1892 and 1898: Nocturne: Blue and Gold - Southampton Water was shown in Whistler's major retrospective at Goupil's. Confusingly, Whistler kept changing the title. He immediately wanted to borrow it for exhibition in Munich but this did not materialise. 15 It was probably also at Goupil's in 1898 as 'Nocturne – Blue and Gold', which was described poetically in the Pall Mall Gazette on 8 March: 'the two profound depths of sky and water are divided by a mysterious shore set with sparse lights touched in with a delicious delicacy that drops them wavering and tremulous into the bottom of an infinite abyss of space.' 16
When it was bought by the Art Institute of Chicago in 1900, it was the first of Whistler's Nocturnes to be acquired by a public institution and the only nocturne to enter a public collection during the artist’s lifetime. 17
1: Whistler to Chapman, GUW #11251.
2: 'Mr Chapman tells us to ask £400 for Southampton Water', Thomson to Whistler, [19/20 September 1894], GUW #05814.
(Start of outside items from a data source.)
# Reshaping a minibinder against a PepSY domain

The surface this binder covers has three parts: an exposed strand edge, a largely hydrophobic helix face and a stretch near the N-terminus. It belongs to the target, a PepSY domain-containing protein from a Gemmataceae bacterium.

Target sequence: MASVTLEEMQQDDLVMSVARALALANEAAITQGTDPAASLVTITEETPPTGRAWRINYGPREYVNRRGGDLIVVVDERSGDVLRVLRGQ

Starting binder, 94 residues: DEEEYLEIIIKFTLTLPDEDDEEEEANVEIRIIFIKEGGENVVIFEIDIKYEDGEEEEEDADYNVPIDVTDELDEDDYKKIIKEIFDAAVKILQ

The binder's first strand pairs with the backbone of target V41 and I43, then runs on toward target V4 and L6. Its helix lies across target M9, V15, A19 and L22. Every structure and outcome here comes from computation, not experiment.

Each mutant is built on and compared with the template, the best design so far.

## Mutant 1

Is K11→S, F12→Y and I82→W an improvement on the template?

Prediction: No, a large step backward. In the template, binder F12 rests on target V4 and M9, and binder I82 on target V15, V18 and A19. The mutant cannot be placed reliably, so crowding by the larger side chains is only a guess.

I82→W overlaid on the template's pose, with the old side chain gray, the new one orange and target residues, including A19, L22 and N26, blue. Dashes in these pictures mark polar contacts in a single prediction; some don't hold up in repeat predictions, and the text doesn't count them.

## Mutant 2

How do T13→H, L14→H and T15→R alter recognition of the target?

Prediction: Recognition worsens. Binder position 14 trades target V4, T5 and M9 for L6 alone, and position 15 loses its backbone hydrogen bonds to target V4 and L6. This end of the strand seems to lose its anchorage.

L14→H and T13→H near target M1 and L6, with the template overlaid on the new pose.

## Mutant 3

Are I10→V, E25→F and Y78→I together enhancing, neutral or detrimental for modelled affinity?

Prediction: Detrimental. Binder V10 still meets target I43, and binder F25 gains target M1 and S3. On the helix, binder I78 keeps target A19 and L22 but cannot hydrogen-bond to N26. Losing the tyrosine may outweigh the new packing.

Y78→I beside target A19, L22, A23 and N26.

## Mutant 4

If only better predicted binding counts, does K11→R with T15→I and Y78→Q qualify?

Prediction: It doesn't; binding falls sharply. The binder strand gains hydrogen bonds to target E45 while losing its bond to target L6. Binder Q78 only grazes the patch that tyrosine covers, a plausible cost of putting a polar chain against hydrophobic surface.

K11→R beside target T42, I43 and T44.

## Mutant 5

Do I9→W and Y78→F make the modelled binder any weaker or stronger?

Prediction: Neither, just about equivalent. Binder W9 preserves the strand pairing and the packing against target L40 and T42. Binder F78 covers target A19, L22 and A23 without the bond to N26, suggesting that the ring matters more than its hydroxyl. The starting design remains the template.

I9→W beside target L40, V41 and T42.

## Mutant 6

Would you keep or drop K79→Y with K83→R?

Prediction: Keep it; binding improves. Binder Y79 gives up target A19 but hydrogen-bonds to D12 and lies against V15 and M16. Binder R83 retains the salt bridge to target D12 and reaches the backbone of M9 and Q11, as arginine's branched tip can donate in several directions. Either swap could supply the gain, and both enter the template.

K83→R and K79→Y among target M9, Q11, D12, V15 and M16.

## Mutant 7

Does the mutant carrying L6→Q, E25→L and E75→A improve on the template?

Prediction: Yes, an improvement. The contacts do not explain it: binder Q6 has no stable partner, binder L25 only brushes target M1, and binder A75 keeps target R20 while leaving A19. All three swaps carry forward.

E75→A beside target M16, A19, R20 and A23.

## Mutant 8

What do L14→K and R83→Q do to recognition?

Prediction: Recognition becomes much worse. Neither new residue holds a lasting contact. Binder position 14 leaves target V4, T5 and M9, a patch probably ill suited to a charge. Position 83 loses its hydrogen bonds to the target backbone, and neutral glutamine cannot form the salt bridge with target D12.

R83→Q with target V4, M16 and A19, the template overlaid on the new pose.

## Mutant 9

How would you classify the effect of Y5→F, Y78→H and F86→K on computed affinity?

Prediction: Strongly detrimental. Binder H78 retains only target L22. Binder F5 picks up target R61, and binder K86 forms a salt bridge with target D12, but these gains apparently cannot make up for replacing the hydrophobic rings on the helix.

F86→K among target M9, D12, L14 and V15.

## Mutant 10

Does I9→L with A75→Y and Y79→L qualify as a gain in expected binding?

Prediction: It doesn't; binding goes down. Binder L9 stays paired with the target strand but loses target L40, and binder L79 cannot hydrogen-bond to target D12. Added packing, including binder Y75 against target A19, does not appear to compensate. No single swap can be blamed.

3: [19 September 1894], GUW #09343.
4: Whistler to J. J. Cowan, 6 January 1900, GUW #00739.
5: Anon., 'The Winter Exhibition of Cabinet Pictures in Oil, Dudley Gallery', The Athenaeum, 2 November 1872, pp. 568-69, at p. 568.
6: Anon., 'The Winter Exhibition of Cabinet Pictures in Oil, Dudley Gallery', The Athenaeum, 2 November 1872, pp. 568-69
7: Builder, London, 23 November 1872, p. 929.
8: 'The Dudley Gallery', The Times, London, 11 November 1872, p. 4.
9: [December 1872], GUW #07905.
10: Marchant 1911 [more] , pp. 19, 20.
11: The Mask, vol. 2, 17 May 1879, repr. p. 4. Press cutting kept by Whistler, GUL Whistler LB 11/21.
12: [May/June 1883], GUW #09034.
13: Translation: 'Blue dominates; but I see gold only in the full moon and the reflection of the lights of houses and buildings in the water of the bridge.' Unidentified press cutting in GUL Whistler PC 4, pp. 63, 115.
14: Translation: 'representing a view of the Thames over which, in a magical mist, a moon of gold illuminates with its pale rays the indistinct form of the vessels asleep at anchor.' Huysmans 1889 [more] , p. 67.
15: Whistler to D. C. Thomson, [1/8 April 1892], GUW #08210.
16: See also Nocturne: Blue and Silver - Cremorne Lights [YMSM 115].
17: Exhibition catalogue Atlanta, After Whistler, 2003 [more] (cat. no. 4). Stephanie L. Strother, 'Cat. 16 Nocturne: Blue and Gold—Southampton Water, 1872: Curatorial Entry,' in Whistler Paintings and Drawings at the Art Institute of Chicago, The Art Institute of Chicago, 2020, URL.